Saved entries:

━━━━

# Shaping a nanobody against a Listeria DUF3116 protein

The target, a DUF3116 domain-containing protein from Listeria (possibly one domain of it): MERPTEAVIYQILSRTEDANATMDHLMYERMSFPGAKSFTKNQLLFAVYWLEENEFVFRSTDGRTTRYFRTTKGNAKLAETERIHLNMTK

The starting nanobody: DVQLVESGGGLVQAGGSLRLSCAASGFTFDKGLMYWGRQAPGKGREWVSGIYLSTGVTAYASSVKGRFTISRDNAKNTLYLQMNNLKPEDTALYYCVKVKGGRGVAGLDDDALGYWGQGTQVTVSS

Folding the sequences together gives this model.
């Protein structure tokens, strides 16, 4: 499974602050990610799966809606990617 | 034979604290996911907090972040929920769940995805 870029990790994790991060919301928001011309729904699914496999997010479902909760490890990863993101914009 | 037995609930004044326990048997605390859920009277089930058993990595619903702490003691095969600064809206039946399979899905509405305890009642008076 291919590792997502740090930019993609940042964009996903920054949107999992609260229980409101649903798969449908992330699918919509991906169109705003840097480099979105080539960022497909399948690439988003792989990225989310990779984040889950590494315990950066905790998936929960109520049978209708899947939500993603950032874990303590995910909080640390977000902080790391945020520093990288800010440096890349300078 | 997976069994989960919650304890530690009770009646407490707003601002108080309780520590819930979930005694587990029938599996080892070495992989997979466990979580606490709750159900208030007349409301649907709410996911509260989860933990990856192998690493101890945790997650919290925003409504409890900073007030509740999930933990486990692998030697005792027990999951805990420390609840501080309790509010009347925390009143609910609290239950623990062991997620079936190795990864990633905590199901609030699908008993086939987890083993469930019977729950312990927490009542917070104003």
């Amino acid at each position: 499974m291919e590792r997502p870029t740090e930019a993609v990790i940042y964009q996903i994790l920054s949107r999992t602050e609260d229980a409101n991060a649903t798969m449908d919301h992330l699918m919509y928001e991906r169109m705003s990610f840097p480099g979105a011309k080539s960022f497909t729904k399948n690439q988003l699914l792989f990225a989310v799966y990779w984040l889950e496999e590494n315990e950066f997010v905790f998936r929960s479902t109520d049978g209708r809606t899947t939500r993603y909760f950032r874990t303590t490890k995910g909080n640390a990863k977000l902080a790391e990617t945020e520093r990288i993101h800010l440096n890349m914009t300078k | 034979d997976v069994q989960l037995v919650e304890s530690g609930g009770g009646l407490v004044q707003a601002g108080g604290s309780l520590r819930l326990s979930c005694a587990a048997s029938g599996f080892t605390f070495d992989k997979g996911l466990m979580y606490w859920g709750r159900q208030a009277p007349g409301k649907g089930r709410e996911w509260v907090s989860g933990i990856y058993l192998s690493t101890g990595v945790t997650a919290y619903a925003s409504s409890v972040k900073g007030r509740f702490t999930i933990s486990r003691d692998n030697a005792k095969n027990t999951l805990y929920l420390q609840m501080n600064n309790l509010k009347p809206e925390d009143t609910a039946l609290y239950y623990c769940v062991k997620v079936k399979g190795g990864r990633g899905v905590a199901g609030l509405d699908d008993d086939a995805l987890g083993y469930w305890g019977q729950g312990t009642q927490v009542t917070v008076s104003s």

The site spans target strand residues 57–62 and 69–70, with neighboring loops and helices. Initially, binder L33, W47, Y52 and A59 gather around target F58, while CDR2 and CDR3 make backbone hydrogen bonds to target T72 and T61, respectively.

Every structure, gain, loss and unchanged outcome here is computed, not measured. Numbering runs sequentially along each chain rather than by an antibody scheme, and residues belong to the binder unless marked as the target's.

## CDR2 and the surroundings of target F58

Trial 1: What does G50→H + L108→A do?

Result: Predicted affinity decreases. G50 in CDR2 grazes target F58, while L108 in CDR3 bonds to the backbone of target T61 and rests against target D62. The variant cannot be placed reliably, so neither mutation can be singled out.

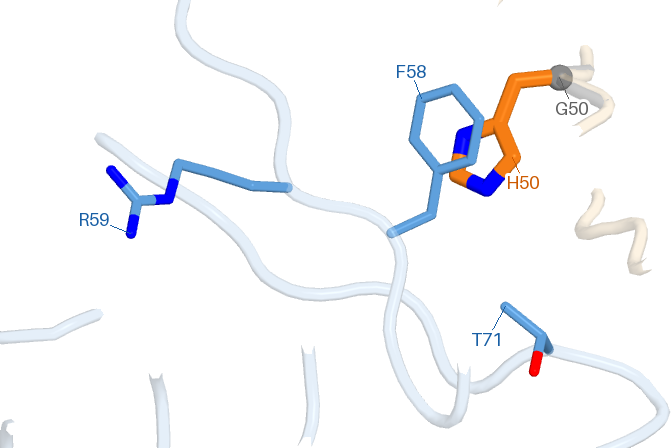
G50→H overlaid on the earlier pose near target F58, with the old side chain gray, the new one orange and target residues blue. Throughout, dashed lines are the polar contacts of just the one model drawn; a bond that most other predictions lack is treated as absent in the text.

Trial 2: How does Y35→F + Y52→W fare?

━━━━

Your task: Tell how many lines in the entries contain the string "model". Give the number and nothing more.

Answer to this task: 2